Tactics that never succeed
Typically, managers use these two tactics to ensure on-time delivery, while also protecting capacity.
Early release of orders on to shop floor: In order to give orders more lead time to complete, managers release orders as soon as they see that the initial work centres are free. However, instead of helping, this aggravates the problem by overloading some routes downstream.
Clubbing of orders: Planners try to cherry-pick and club available orders to try and save on set-up times (very high in this environment) and release them as a big batch (called “campaigns”). The problem here is that many of these orders cannot be dispatched immediately after production, increasing inventory, while some other orders that were needed for urgent dispatch get delayed. This situation of frequent expediting of delayed orders misleads companies to believe that they don’t have the required capacity- triggering unnecessary CAPEX investments.
Daily scheduling, dynamic dispensing- a new solution
The writing is on the wall – monthly planning just does not work here. However, there is a better way. Scheduling, if done on a daily basis after taking into consideration the load on each manufacturing route (not just the first workstation), can protect the plant from traffic jams. This is similar to the railway track management system, where trains are only routed onto tracks that are available.

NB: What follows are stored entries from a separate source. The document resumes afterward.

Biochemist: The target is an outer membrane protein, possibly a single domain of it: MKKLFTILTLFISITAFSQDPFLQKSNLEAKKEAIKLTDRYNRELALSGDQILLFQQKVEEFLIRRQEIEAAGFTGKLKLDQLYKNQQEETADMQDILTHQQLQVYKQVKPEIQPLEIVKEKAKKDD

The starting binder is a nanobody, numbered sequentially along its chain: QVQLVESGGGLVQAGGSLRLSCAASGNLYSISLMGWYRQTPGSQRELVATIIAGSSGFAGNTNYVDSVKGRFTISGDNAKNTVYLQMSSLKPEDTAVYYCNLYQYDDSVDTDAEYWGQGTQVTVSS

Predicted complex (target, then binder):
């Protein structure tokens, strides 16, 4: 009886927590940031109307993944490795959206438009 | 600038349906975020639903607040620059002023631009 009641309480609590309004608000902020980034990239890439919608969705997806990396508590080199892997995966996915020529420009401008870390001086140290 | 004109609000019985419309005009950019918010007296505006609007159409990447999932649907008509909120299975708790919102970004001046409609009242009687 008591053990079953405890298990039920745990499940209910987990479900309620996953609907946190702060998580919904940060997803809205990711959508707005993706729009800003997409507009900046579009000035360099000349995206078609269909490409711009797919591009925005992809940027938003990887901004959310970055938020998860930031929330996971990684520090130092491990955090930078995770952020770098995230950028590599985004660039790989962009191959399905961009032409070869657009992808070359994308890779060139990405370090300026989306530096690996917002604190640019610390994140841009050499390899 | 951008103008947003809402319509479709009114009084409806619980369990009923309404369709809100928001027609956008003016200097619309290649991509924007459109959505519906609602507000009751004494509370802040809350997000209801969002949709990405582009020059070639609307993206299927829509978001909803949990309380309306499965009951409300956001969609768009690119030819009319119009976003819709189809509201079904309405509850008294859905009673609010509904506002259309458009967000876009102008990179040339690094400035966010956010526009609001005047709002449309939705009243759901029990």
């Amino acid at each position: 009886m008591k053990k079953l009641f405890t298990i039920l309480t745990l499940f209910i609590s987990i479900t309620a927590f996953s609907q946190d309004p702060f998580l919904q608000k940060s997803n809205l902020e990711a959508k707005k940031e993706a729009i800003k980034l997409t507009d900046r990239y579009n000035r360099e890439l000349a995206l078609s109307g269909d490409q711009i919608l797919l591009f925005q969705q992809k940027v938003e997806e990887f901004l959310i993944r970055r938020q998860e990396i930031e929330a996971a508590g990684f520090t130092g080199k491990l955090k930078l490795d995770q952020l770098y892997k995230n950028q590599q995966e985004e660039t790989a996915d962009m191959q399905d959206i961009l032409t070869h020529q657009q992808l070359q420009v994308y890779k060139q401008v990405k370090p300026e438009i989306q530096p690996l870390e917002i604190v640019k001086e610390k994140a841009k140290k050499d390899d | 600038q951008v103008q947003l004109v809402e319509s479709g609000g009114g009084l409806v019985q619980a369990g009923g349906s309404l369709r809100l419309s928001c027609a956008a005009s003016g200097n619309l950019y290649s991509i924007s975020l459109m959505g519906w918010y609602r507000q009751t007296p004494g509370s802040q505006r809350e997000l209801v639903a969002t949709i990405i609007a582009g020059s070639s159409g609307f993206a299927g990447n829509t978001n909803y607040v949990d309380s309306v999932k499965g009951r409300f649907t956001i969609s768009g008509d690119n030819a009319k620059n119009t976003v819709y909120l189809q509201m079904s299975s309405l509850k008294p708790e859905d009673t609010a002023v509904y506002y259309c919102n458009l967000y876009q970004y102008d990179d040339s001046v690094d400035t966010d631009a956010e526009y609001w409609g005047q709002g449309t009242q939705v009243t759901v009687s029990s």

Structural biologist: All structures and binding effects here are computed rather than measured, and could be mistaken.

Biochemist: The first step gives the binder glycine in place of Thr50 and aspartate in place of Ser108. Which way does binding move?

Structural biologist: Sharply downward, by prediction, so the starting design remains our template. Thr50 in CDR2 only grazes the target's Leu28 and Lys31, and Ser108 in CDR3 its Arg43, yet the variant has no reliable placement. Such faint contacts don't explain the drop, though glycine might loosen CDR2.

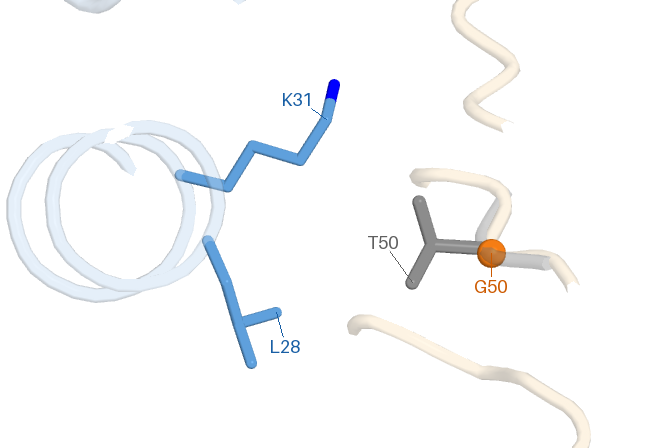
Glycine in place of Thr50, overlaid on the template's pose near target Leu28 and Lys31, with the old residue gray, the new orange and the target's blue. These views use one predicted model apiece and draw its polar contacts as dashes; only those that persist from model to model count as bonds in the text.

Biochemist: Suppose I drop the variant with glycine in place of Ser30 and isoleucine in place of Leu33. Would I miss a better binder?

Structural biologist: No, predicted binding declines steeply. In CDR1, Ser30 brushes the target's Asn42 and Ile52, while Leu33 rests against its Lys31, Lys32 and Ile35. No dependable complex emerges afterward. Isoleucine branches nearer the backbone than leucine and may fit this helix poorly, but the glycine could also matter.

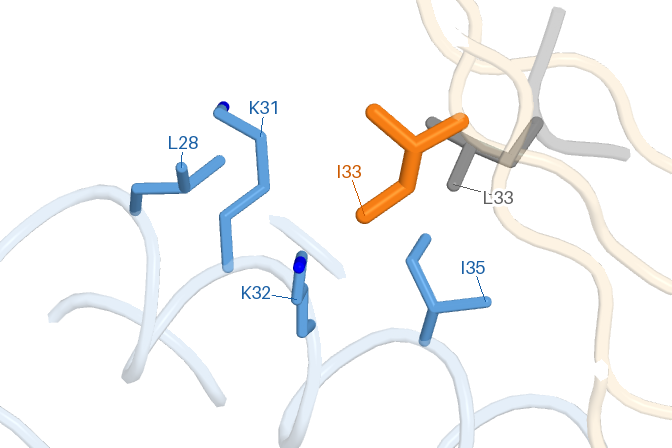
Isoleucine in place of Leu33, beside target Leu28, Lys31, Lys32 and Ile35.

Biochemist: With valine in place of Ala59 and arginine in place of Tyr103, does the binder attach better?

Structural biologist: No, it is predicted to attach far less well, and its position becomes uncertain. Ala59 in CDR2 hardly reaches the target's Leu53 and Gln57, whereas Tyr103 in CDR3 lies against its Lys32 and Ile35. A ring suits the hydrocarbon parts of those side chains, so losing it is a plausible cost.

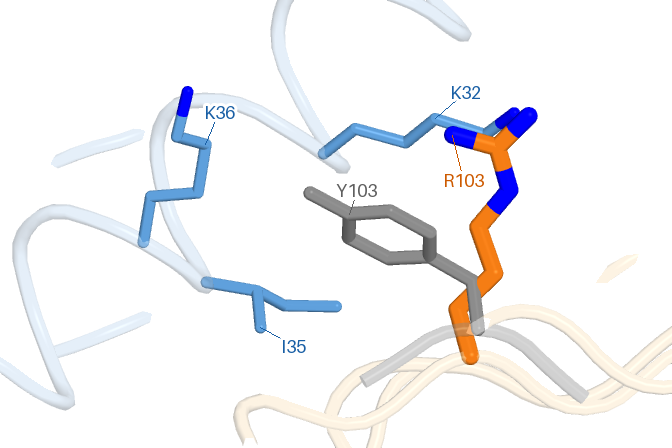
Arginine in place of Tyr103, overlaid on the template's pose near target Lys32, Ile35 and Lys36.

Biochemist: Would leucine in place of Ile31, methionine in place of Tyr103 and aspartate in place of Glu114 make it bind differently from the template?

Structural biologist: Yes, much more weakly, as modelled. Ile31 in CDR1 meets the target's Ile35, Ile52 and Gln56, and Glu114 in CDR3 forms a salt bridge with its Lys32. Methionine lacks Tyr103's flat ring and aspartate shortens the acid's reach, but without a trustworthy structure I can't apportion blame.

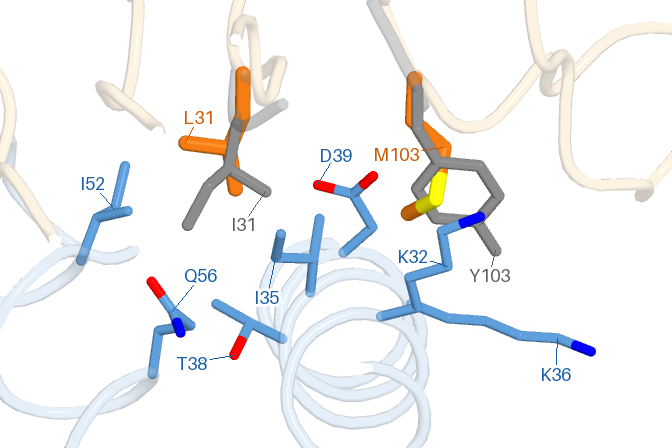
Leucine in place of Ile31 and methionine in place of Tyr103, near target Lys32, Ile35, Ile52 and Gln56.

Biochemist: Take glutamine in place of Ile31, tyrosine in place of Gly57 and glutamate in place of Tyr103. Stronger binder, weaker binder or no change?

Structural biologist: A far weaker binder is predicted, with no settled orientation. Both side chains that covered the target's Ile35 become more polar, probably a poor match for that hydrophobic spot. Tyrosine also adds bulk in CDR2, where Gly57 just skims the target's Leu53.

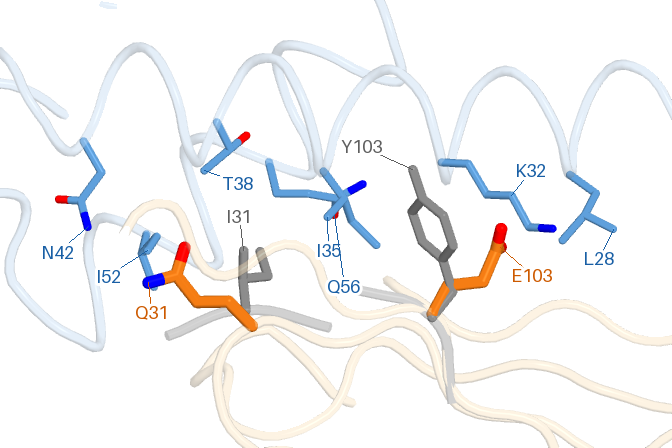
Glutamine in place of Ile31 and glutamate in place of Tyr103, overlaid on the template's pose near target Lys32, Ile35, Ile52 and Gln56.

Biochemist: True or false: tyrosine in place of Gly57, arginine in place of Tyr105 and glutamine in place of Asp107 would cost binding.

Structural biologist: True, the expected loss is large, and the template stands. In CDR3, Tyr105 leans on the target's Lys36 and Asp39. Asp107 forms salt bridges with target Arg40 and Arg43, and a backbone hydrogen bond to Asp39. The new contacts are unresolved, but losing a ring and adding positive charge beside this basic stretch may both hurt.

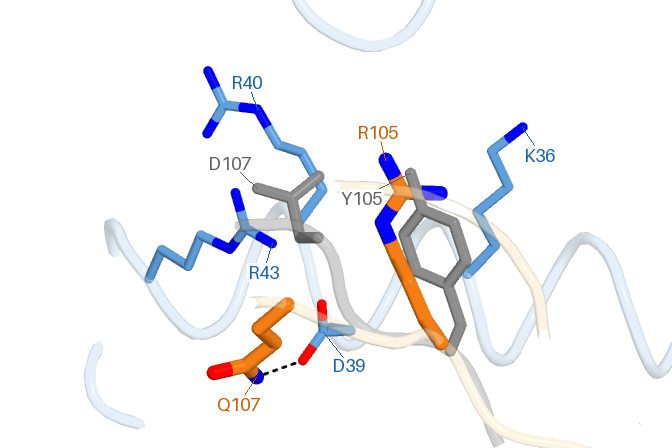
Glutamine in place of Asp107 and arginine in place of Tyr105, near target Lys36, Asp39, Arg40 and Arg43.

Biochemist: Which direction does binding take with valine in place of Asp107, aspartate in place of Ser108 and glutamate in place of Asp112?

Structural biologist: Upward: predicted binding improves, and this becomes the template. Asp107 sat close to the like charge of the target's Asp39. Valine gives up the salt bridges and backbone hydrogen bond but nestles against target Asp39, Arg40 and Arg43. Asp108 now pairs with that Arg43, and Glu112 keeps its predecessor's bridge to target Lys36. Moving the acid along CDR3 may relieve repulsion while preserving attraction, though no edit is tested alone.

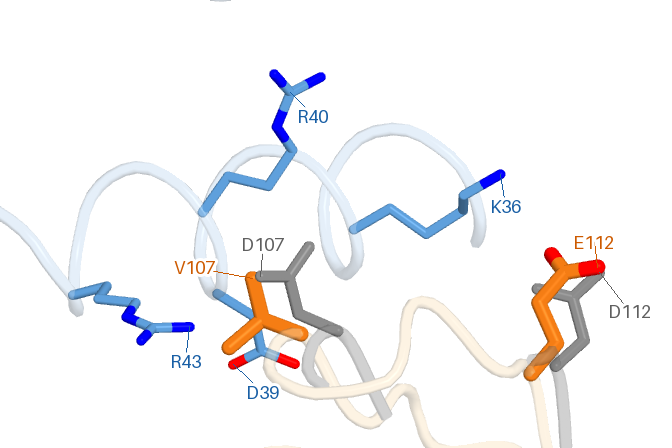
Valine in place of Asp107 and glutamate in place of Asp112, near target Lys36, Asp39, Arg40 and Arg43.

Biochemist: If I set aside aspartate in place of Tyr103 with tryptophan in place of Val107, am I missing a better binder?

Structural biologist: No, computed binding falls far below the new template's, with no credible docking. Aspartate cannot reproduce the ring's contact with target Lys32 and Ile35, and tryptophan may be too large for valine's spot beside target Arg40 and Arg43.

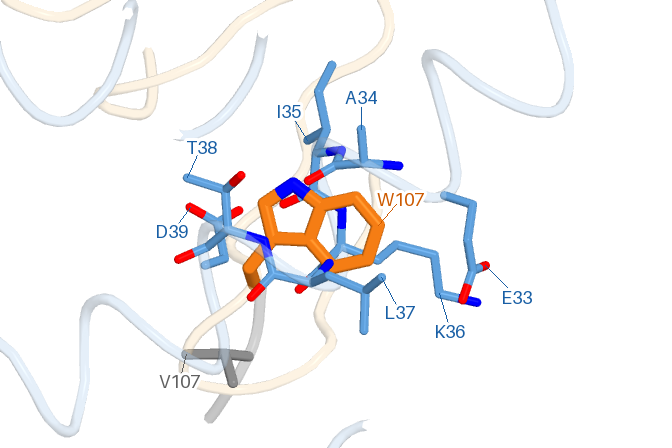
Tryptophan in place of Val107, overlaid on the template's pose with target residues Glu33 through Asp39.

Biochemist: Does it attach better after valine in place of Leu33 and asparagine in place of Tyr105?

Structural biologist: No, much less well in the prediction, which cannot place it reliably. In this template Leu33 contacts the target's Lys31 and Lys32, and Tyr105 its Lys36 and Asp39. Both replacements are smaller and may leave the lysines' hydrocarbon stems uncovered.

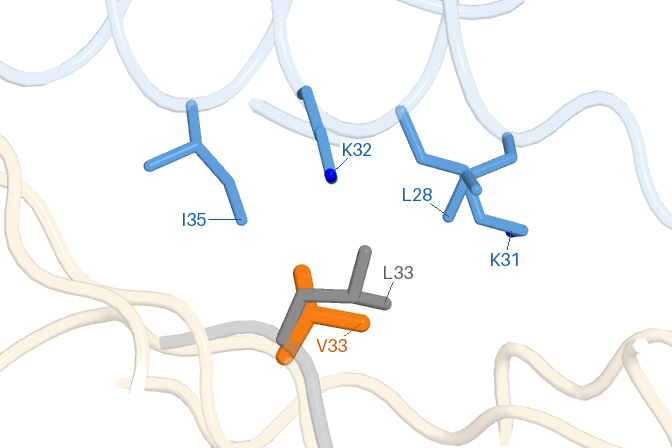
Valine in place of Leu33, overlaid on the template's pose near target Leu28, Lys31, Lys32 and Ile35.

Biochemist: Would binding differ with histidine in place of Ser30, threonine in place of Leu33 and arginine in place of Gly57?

Tactics to support daily dispensing
However, for daily dynamic dispensing to work, other departments need to support the process. Raw materials, for example, should not be procured simply based on sales orders, but as per changes in actual consumption. So, the system of maintaining and replenishing raw material buffers also has to be dynamic. A similar mechanism has to operate in the quality control department to ensure that cleared material is readily available for dispensing. Ideally, a separate team should be given the responsibility to ensure that a bank of orders is always fully ready for dispensing. And, to ensure that all stakeholders are working on the right set of orders, a simple colour-coding mechanism can be used to indicate what is truly urgent (red colour), what will need attention soon, but not right away (yellow), and what is not on priority right now (green).

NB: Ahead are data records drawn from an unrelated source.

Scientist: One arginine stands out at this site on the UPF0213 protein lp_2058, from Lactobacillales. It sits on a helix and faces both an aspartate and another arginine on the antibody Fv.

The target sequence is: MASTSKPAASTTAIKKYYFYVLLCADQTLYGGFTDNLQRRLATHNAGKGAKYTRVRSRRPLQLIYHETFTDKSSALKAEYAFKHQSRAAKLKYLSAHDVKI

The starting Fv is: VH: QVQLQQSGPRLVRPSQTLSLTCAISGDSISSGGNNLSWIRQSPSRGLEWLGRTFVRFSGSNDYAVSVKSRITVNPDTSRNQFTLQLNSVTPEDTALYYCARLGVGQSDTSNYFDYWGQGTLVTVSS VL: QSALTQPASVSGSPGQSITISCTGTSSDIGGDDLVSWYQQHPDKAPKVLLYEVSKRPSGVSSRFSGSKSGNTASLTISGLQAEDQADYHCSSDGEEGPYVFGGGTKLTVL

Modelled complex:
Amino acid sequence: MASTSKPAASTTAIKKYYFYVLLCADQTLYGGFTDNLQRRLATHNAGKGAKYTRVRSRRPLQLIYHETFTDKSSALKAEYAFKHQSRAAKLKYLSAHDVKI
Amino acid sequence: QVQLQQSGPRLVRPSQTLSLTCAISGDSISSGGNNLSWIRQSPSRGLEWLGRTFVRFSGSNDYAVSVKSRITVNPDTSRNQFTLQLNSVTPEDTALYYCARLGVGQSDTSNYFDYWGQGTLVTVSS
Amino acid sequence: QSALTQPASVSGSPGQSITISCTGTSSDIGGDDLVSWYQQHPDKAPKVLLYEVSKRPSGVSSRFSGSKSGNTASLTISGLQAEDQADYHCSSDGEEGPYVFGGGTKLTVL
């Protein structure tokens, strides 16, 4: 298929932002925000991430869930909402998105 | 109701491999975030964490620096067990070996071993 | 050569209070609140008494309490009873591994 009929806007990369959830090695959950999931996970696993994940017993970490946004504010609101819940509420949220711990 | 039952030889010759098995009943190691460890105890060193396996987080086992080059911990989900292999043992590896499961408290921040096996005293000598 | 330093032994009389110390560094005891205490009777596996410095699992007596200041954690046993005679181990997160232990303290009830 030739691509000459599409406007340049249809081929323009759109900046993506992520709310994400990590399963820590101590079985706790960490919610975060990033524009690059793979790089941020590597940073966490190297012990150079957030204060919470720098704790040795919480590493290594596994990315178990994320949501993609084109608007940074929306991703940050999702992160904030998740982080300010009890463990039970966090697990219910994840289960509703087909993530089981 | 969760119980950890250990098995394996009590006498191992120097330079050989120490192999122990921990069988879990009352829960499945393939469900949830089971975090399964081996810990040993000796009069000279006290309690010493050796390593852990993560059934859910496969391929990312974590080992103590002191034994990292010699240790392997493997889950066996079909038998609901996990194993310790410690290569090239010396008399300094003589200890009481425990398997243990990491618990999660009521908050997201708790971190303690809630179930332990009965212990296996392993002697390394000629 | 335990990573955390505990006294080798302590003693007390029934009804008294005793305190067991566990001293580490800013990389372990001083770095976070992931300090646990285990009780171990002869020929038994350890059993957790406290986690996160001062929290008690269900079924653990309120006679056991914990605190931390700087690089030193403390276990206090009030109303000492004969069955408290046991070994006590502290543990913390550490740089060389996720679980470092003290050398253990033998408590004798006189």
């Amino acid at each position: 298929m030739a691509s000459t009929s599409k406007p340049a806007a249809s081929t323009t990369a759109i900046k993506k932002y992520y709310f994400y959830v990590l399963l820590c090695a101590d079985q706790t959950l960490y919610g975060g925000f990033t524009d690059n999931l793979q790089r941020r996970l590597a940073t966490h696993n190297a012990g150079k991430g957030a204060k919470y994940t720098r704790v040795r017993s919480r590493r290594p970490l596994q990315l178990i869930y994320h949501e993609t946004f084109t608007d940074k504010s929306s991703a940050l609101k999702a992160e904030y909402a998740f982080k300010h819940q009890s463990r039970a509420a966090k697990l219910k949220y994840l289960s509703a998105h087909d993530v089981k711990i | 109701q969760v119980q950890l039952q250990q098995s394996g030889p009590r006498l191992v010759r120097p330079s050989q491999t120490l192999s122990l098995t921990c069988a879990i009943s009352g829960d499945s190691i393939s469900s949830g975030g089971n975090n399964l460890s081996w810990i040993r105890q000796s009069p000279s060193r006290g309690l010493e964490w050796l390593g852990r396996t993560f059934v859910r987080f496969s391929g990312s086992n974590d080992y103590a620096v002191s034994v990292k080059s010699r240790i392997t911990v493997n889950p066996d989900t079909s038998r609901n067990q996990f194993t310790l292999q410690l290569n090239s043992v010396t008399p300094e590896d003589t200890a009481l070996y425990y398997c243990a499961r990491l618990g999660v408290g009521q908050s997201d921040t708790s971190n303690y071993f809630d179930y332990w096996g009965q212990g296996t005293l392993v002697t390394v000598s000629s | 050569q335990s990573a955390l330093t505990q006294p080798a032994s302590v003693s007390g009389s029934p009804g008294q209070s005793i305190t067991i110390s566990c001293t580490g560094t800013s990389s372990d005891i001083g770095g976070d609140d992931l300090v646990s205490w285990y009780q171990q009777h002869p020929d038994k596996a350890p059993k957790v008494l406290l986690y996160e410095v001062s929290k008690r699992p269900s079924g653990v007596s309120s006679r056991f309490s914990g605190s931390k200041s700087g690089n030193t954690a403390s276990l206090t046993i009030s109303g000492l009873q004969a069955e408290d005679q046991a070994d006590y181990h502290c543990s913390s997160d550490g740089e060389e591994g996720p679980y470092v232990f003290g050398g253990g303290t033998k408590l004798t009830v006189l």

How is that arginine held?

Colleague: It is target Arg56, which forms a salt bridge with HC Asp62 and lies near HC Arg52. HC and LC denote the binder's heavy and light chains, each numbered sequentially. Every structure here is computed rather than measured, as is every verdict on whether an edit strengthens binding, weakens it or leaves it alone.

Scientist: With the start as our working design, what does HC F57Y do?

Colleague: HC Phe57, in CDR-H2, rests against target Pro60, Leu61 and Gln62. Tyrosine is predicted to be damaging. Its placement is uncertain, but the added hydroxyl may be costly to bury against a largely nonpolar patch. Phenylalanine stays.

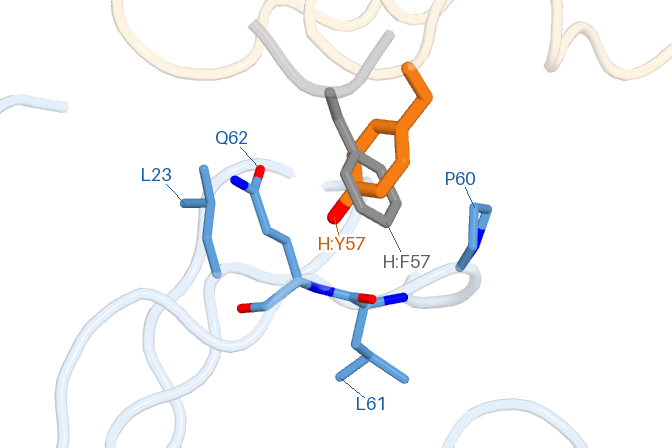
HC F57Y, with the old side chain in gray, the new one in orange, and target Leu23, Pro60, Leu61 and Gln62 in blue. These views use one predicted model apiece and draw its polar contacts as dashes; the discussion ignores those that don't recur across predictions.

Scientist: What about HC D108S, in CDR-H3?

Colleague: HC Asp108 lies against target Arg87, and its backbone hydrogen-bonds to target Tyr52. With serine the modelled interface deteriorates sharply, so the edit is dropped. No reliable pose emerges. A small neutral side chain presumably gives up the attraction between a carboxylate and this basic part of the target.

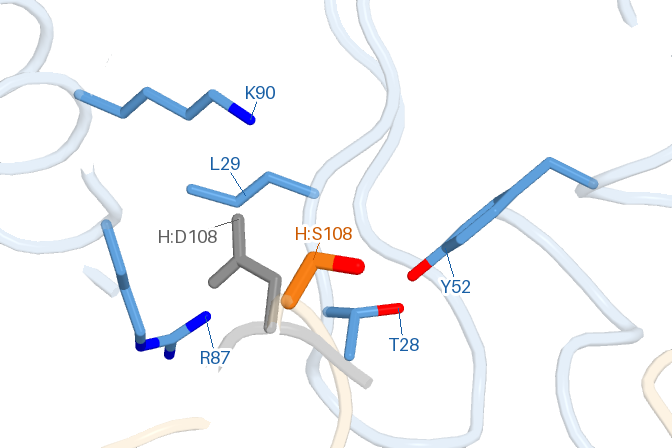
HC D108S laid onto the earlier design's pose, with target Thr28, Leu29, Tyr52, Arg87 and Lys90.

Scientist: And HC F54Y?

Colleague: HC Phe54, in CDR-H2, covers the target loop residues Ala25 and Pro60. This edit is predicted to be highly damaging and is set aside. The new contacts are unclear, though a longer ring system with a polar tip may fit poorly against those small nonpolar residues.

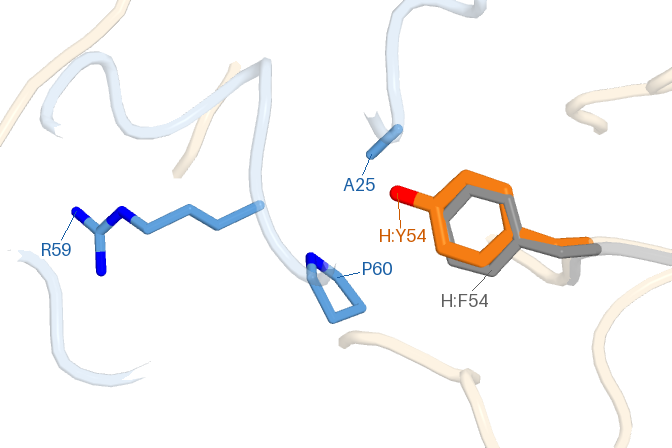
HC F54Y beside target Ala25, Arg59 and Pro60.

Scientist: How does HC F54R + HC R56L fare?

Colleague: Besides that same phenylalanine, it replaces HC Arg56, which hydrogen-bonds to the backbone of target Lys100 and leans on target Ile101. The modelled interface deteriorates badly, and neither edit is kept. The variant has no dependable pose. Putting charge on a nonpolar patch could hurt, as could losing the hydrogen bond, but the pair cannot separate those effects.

Increased profits, reduced costs, and, no, not a pipe dream
Implement these steps while also focussing on further reducing capacity wastage (e.g., projects to reduce setup time), and see how output can increase by up to 30 per cent and lead times can reduce by 30 per cent. What’s more, you can also reduce costs because of inventory write-offs due to hold time deviations, and can eliminate other ad-hoc expenses such as penalties for delayed delivery of goods or having to expedite delivery through expensive means (air freights, for example). And, no, this is not a pipe dream. Many companies have already benefitted from this.